Maybe Idiocracy‘s most biting jab is that it never once, outside of a quick reference to a past organization known as the U.N. (“the un”), mentions the existence of any other country besides “America.” Whether the rest of the world is better or worse off, or if they’ve all just been subsumed due to a combination of dumbing down and rampant Americanization, is up for speculation (assuming an explanation isn’t among the axed bits). Hubris and megalomania walk hand in hand with ignorance, a point sledgehammered home by the character of Camacho, the President of America.
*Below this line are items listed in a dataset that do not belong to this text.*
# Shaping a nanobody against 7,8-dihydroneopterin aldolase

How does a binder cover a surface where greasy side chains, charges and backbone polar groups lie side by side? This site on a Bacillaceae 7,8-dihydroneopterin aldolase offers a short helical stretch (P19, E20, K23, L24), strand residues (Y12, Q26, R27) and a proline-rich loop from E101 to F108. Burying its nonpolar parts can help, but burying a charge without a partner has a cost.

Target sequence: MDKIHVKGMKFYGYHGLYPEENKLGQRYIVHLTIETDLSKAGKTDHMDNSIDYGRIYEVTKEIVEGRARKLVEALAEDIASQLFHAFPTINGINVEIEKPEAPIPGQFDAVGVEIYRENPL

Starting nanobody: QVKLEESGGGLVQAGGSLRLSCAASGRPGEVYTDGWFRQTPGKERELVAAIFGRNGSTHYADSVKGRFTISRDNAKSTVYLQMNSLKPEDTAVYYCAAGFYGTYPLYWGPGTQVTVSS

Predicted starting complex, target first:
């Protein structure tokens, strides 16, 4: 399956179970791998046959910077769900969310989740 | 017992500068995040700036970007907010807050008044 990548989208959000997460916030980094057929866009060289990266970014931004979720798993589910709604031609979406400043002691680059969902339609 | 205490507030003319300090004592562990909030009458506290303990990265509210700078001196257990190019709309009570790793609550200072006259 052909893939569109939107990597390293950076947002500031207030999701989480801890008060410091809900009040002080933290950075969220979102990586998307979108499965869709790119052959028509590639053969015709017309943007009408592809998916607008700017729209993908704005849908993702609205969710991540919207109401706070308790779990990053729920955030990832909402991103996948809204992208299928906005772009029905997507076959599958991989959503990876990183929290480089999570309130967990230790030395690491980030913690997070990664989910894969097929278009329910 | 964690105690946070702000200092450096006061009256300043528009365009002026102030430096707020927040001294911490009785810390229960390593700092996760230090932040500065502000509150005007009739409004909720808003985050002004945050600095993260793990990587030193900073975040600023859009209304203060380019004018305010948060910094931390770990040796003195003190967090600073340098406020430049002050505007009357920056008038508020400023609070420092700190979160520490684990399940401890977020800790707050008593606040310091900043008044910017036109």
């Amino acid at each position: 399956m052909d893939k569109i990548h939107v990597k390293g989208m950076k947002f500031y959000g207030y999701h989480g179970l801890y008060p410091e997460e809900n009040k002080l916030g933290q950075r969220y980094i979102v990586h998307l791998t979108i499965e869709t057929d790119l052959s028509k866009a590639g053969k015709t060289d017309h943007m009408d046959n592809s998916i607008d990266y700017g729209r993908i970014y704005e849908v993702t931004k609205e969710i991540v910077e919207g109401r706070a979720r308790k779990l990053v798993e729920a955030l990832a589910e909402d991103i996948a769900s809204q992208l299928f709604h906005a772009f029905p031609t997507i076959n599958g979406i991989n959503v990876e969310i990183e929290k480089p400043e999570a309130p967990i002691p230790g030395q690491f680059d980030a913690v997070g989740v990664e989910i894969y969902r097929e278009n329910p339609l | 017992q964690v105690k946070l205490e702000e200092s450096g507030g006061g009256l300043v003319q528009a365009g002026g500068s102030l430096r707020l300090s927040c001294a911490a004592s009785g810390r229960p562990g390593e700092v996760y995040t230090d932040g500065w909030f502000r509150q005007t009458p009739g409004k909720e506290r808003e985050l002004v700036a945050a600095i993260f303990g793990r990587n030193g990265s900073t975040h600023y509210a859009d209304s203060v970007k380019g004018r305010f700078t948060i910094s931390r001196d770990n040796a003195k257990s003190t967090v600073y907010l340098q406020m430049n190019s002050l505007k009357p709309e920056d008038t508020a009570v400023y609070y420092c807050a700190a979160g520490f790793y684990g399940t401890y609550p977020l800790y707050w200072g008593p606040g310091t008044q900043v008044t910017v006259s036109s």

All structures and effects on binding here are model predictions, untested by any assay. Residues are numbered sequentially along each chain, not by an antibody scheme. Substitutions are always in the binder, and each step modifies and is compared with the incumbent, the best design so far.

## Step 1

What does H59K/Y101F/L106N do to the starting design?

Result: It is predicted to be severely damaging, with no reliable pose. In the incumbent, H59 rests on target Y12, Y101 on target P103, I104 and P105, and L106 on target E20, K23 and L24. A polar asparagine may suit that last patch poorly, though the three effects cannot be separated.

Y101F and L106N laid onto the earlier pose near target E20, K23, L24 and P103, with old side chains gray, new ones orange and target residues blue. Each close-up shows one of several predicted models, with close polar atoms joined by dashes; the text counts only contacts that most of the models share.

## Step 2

As played by Everybody Hates Chris’s Terry Crews, Camacho is a musclebound, silken-haired, psychotic former wrestler who enters presidential appointments to blaring rock and fog machines, and spends his speeches dancing, flicking off constituents, and firing his gun into the air to silence dissent. Like everyone else, he wears only roomy tracksuits, though his stars-and-stripes patterns and enormous presidential medallion set him apart from the advertisement-spangled rabble. Camacho might be Judge’s most ridiculous creation yet; you’d have to go back to Beavis and Butthead’s military jock gym coach to locate such vehement parody.
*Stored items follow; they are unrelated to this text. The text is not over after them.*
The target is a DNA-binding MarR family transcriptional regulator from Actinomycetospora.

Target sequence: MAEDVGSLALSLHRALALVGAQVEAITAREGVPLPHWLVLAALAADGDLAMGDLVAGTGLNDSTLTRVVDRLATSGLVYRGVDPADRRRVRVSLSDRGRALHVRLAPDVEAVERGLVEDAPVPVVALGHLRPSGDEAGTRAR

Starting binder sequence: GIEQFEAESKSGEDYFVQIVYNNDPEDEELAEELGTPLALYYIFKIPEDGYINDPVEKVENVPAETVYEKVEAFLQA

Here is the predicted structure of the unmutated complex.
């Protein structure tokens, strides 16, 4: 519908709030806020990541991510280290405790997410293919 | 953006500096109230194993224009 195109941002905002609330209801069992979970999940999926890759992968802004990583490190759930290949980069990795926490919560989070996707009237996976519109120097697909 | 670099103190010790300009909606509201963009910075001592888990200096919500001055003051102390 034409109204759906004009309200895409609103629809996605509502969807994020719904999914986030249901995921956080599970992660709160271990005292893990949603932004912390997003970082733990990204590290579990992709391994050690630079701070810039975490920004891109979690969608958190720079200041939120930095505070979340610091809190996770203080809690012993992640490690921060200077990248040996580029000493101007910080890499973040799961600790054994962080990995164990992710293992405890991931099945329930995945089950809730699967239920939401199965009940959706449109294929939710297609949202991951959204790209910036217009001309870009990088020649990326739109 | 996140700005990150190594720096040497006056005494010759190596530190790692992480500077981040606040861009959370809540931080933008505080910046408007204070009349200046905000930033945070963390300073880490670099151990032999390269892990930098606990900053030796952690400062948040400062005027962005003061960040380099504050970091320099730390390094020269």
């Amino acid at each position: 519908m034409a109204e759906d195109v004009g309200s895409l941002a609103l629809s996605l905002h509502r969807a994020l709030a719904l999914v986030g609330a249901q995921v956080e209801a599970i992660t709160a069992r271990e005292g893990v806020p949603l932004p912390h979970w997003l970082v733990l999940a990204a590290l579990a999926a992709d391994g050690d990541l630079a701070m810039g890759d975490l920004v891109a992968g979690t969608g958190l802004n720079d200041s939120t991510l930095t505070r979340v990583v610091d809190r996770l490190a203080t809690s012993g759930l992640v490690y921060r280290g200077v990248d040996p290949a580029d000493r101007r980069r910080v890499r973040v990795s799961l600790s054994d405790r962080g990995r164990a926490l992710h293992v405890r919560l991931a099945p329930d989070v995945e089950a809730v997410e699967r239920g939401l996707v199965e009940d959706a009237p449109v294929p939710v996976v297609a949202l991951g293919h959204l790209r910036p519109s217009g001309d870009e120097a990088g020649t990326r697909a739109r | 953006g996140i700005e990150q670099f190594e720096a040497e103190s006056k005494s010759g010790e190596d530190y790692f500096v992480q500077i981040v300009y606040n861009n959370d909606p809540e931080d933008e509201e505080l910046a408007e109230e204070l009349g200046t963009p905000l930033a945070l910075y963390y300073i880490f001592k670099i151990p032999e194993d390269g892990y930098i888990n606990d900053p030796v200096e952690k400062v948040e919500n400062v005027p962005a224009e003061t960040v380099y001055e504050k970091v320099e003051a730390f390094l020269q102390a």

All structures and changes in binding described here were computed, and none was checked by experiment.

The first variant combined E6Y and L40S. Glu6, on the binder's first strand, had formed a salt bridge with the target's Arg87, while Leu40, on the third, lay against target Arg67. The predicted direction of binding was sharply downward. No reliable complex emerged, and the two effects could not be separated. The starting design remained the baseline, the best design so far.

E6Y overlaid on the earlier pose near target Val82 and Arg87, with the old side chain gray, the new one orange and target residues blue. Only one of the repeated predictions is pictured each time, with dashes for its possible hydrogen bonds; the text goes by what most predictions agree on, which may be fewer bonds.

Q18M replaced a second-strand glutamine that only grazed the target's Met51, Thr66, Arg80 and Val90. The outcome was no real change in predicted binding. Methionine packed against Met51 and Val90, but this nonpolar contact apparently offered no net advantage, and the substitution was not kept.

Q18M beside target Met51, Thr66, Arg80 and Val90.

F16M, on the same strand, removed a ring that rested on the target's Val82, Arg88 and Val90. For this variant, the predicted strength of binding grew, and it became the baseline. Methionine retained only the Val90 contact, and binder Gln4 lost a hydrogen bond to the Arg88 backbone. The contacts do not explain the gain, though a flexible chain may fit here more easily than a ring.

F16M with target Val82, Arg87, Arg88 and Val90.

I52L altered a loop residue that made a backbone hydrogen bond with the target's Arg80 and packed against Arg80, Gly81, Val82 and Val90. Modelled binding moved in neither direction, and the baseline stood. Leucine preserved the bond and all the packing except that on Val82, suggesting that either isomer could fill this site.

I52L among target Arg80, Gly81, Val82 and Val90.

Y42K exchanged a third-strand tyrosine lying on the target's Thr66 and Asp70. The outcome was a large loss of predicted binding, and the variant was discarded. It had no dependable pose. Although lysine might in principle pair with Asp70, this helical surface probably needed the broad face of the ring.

The movie’s art design is an endearing hodgepodge of ingredients; the disastrous effects of extreme neglect are everywhere, but there are also compact, sleek (if dirty) cars and insane multiscreened TVs—it is still the future, after all, and luxury item technology has advanced unabated. You can’t chalk up all of Idiocracy‘s gaudy ugliness (all browns, oranges, and reds) to sardonic prophecy—a few of the CGI backdrops are plain fakey, and other set pieces are Theodore Rex bad. But it never sacrifices cleverness, even through the drab demolition derby finale (featuring a bearded Andrew Wilson as flame shooter Beef Supreme). There’s a great biting-the-hand-that-feeds-you moment when a TV cuts to Fox News, and the two anchors are a shirtless, orange-tanned bodybuilder and a chesty bimbo. Slim revenge, considering the movie’s fate, but Judge has made it clear that he’s above bitter fitfulness. The studio’s dismissal of the movie was unfortunate, if not extraordinary. For now it’s enough to be thankful that such a trenchant, weird satire is finally available and poised to gain whatever cult status it deserves.